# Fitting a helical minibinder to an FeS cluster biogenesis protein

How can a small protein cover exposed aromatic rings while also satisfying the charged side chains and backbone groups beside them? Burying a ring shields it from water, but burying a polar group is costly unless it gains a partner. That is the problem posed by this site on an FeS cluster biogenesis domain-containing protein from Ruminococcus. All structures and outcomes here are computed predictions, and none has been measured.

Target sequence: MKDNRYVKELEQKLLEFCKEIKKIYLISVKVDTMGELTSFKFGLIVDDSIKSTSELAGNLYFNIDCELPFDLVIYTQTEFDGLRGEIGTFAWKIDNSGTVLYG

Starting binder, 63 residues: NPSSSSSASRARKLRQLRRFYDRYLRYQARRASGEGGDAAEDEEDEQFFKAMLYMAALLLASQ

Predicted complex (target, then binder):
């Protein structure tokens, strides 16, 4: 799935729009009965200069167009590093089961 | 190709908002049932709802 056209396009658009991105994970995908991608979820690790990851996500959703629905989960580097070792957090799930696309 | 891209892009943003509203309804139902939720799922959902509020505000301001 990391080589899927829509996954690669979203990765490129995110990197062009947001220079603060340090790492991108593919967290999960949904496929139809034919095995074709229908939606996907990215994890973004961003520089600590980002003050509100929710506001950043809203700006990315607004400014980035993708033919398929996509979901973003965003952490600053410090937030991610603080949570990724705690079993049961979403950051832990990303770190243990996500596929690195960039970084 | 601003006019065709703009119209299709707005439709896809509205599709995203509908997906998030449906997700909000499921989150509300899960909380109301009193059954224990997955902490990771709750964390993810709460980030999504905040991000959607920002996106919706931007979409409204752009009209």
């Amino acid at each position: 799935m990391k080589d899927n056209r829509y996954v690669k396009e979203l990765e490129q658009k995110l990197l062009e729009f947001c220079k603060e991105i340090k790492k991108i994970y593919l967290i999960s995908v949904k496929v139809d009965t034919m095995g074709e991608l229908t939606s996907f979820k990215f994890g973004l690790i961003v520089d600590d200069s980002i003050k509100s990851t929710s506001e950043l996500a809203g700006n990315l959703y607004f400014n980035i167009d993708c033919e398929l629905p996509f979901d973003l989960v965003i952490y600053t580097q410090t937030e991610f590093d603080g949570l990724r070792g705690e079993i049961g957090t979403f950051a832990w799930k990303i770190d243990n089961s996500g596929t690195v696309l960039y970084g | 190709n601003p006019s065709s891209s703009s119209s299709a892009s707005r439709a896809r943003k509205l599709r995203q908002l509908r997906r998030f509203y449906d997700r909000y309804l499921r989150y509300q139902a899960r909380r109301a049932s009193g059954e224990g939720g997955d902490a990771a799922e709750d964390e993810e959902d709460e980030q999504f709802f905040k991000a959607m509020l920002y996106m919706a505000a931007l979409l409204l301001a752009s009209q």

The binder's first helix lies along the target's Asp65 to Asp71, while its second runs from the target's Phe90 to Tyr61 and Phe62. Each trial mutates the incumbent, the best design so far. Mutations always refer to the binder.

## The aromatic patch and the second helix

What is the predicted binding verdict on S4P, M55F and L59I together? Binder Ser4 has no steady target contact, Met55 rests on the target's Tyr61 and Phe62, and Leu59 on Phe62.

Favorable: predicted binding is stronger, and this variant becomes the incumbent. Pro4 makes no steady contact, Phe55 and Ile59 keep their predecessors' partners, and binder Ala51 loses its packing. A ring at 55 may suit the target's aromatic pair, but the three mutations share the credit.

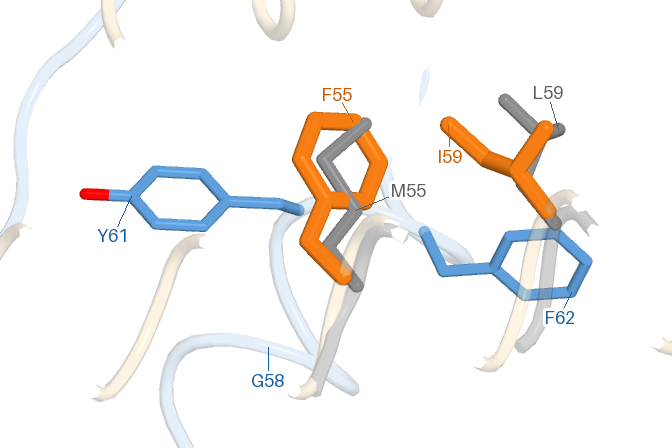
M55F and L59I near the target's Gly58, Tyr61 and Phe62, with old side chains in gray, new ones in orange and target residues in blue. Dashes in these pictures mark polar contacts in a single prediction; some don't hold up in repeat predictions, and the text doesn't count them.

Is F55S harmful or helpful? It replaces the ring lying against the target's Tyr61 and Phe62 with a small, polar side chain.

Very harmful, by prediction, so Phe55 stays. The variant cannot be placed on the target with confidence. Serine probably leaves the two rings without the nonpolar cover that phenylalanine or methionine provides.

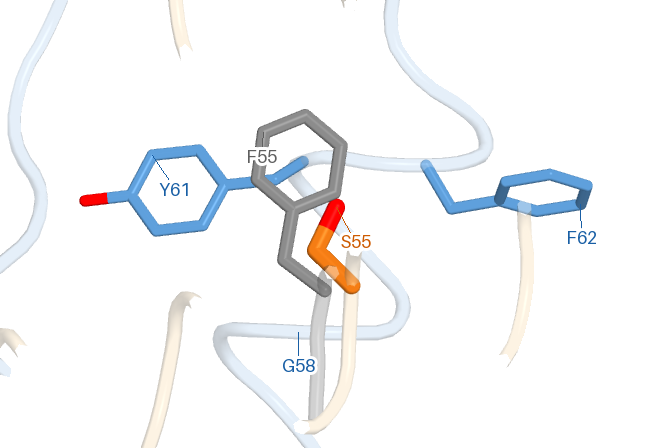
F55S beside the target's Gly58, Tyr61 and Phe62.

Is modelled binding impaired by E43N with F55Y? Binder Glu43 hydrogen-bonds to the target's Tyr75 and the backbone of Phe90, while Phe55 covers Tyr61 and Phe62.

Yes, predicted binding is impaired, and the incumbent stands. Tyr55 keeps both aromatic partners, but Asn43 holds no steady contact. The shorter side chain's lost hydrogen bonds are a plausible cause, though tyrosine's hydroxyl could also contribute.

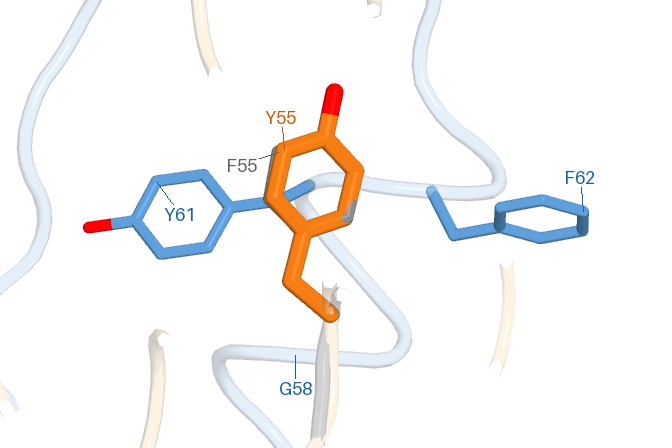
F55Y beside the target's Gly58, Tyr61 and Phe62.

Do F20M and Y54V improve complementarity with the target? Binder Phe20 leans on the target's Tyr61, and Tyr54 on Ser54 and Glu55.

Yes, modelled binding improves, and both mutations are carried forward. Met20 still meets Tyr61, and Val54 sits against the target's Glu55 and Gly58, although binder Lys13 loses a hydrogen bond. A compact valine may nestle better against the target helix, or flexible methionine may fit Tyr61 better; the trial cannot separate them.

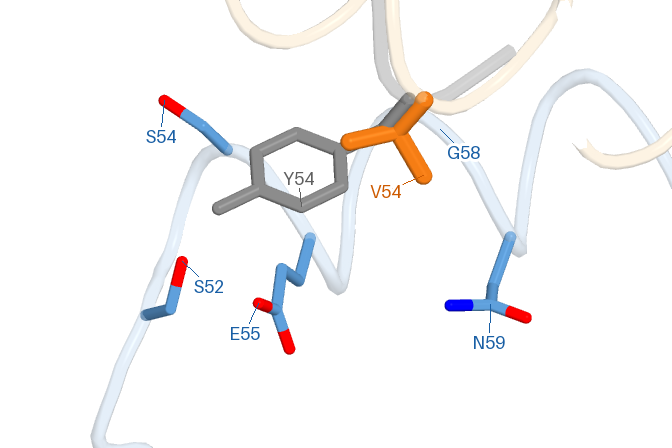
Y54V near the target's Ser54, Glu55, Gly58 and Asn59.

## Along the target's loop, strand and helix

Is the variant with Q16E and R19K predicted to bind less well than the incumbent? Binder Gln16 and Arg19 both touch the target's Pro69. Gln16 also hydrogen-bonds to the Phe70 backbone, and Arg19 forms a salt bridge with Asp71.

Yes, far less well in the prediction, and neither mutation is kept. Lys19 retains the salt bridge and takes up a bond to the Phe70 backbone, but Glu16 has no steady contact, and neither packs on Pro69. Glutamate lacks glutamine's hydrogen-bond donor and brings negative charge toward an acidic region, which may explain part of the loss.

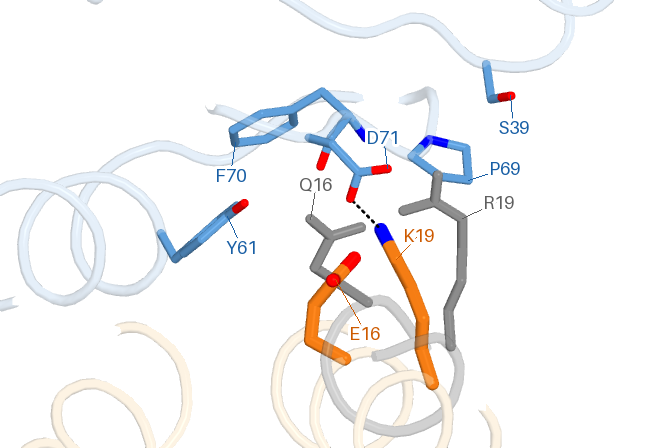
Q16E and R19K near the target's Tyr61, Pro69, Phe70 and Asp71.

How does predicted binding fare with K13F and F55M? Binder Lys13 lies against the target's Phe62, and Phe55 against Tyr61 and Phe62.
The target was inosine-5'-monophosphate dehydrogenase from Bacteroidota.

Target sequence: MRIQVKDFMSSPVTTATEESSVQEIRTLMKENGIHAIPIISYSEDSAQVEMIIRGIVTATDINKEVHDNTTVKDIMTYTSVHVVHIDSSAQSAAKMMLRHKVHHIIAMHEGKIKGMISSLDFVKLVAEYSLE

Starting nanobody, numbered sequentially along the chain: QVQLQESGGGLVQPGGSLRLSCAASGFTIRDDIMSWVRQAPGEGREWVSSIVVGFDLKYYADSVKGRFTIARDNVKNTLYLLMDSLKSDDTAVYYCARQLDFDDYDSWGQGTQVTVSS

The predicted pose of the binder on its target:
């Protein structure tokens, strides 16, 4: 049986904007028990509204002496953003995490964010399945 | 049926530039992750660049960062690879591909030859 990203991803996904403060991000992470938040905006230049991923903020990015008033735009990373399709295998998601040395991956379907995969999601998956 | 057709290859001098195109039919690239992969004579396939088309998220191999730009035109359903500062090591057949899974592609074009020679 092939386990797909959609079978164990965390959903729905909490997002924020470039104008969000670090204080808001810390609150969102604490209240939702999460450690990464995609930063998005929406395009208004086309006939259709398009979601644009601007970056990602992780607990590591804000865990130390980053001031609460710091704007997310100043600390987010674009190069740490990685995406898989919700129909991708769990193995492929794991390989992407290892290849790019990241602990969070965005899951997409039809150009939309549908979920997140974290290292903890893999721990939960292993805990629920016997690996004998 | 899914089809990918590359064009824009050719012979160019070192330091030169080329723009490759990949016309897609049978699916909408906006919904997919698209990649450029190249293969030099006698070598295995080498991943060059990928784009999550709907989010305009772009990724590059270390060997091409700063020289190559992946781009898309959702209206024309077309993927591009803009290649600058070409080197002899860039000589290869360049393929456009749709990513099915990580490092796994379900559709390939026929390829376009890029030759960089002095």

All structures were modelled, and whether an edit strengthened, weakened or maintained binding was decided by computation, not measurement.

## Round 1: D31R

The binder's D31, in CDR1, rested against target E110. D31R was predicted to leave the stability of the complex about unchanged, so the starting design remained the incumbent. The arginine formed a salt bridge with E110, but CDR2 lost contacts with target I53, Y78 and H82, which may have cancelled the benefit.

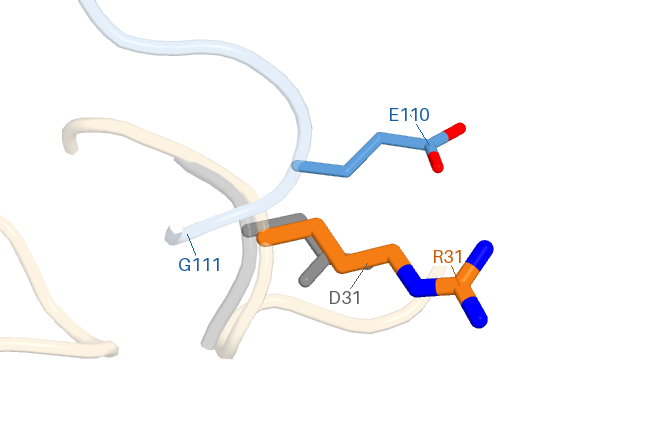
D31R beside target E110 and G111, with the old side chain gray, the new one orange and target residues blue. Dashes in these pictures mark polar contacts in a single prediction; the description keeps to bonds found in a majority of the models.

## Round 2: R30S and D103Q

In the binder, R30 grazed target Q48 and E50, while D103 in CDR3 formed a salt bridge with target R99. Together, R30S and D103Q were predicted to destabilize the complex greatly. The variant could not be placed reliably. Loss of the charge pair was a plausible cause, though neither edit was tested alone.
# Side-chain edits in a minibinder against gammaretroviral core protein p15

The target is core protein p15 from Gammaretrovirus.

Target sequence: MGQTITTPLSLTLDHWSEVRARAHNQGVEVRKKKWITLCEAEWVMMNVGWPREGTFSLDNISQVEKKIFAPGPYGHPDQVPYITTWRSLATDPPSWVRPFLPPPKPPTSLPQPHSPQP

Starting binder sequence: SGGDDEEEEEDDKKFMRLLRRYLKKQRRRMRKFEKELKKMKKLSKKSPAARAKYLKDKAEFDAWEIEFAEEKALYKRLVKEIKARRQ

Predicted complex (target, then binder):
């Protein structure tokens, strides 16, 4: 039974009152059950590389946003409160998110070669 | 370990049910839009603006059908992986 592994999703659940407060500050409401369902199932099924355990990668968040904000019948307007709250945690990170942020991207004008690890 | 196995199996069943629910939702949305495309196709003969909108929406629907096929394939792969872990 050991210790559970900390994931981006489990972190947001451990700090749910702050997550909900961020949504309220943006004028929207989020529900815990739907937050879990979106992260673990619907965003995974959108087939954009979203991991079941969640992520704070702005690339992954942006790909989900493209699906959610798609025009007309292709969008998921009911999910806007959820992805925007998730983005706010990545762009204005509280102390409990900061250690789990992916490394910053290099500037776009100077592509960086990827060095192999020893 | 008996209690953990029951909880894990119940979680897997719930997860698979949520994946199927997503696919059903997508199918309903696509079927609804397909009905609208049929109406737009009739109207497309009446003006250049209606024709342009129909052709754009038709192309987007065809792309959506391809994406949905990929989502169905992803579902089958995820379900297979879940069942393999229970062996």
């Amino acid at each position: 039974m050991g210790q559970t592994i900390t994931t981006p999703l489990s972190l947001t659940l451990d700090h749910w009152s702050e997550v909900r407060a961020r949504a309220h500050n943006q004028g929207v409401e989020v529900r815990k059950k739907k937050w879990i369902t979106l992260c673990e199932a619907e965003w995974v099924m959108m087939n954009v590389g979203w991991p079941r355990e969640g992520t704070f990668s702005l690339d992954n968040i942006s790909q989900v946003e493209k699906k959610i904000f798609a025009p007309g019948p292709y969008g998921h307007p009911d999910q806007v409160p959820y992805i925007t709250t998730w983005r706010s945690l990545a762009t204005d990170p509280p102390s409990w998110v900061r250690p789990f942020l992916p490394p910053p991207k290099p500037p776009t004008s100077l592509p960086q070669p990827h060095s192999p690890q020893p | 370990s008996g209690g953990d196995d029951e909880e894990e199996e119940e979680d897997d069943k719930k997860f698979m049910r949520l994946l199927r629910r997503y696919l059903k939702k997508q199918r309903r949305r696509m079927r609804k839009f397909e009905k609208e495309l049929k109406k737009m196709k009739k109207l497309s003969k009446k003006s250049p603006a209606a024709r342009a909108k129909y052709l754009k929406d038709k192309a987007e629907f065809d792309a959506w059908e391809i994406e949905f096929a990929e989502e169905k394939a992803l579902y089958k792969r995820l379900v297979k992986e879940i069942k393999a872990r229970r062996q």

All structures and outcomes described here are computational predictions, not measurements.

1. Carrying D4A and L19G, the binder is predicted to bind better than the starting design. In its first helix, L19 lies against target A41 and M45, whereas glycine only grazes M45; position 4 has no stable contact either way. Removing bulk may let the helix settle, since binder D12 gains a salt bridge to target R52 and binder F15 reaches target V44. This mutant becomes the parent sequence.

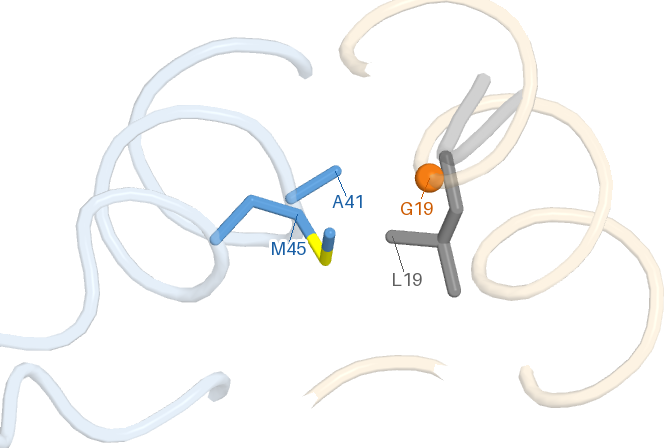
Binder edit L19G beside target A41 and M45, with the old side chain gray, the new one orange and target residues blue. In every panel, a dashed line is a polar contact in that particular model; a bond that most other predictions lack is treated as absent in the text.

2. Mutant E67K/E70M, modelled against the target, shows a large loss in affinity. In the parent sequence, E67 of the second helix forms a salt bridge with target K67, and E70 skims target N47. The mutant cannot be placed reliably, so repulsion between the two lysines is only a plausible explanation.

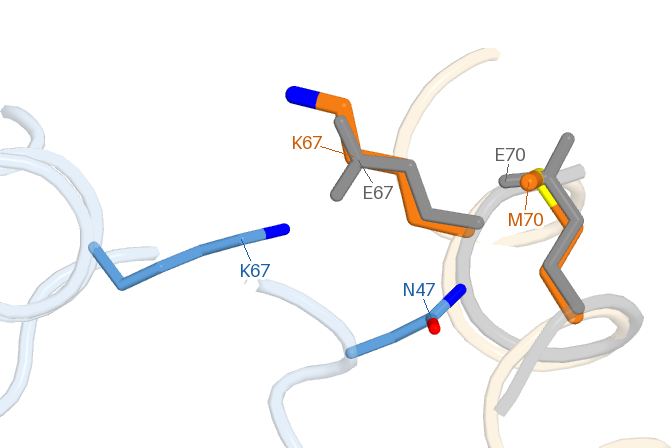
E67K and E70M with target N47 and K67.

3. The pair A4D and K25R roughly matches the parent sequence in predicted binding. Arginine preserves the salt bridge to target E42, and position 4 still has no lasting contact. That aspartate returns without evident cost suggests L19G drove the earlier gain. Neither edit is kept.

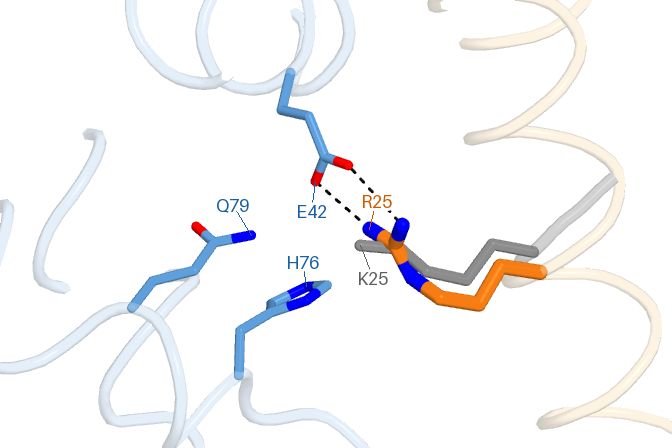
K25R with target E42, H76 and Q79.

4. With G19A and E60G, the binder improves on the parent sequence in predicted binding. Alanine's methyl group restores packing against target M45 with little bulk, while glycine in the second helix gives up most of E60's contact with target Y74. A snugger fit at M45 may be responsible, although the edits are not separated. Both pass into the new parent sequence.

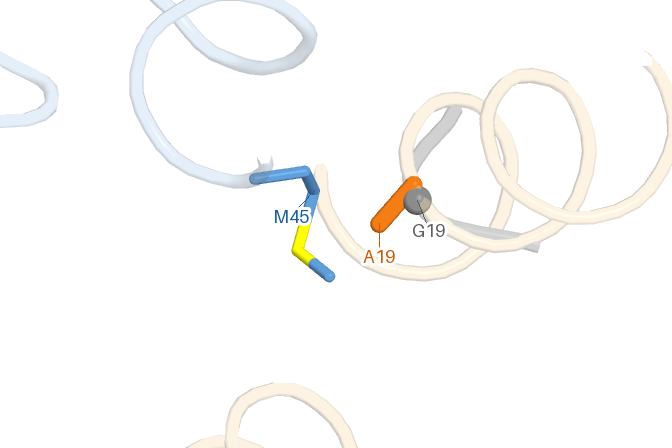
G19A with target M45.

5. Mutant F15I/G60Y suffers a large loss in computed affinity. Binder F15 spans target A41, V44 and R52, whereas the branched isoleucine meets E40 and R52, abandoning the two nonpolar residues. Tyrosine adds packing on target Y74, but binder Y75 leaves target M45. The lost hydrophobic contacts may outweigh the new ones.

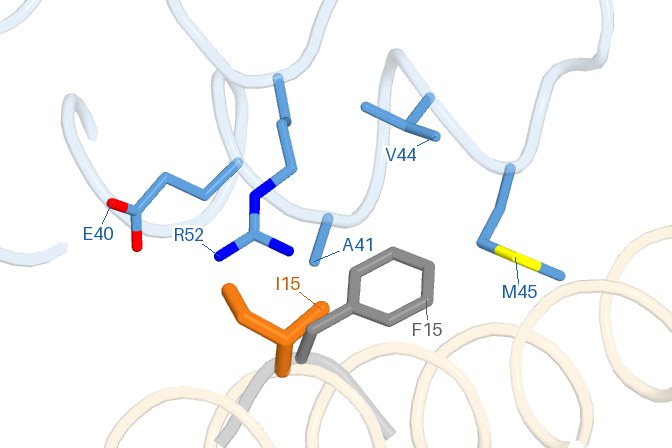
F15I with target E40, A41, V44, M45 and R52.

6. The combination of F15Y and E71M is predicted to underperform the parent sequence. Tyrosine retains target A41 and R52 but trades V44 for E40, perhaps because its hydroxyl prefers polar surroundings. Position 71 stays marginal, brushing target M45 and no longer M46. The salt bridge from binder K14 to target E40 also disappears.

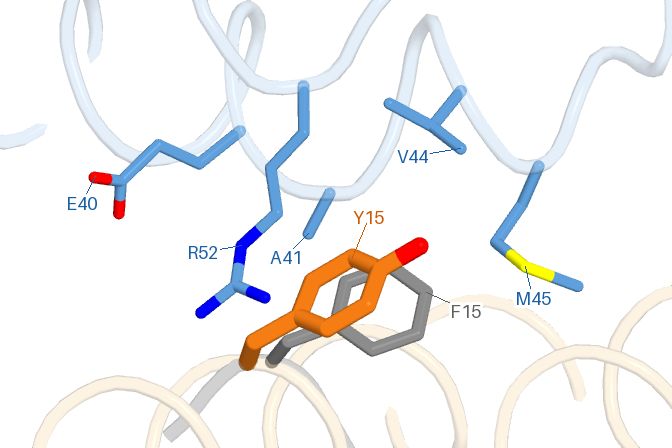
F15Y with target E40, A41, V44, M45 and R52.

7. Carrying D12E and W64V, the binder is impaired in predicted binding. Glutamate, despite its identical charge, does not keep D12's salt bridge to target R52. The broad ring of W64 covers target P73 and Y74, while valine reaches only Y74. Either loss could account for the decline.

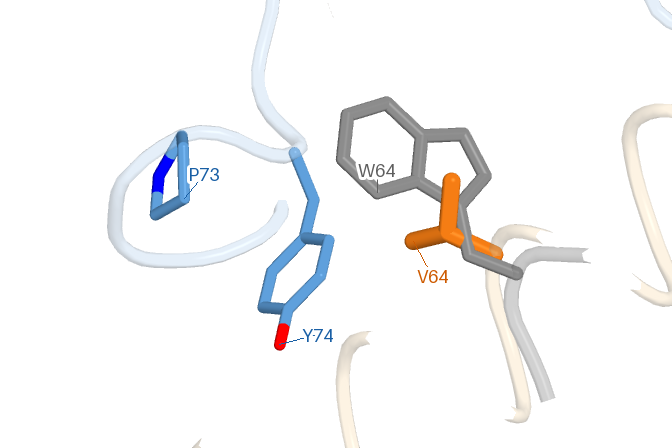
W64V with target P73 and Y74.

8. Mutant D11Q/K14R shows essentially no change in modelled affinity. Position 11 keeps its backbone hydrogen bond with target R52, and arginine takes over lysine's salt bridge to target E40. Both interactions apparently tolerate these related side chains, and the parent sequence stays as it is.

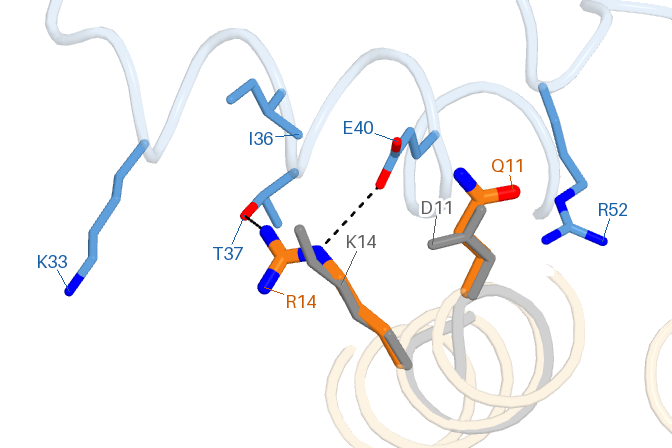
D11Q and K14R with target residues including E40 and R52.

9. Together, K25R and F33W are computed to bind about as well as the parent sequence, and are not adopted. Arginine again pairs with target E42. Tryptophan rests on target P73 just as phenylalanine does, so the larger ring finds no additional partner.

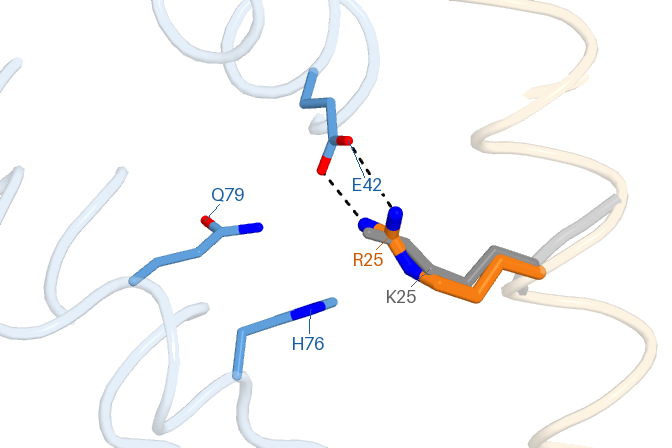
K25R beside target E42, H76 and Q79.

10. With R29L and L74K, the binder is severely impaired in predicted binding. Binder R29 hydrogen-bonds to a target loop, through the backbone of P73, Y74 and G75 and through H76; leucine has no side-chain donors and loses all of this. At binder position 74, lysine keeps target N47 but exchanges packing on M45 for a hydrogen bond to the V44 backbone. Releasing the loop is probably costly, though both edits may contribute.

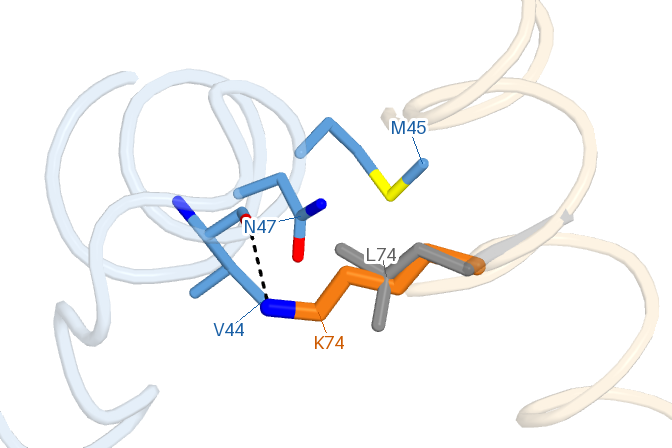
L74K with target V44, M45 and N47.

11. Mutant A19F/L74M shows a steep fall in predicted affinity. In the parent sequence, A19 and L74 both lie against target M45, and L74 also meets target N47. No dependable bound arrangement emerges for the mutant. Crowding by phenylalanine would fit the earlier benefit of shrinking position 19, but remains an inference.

## WHAT YOU WILL DO
Would you output only the span of the records above that opens with the line containing "Yes, predicted binding" and closes with the line containing "Do F20M and", ends included and pictures dropped?

## ANSWER
Yes, predicted binding is impaired, and the incumbent stands. Tyr55 keeps both aromatic partners, but Asn43 holds no steady contact. The shorter side chain's lost hydrogen bonds are a plausible cause, though tyrosine's hydroxyl could also contribute.

F55Y beside the target's Gly58, Tyr61 and Phe62.

Do F20M and Y54V improve complementarity with the target? Binder Phe20 leans on the target's Tyr61, and Tyr54 on Ser54 and Glu55.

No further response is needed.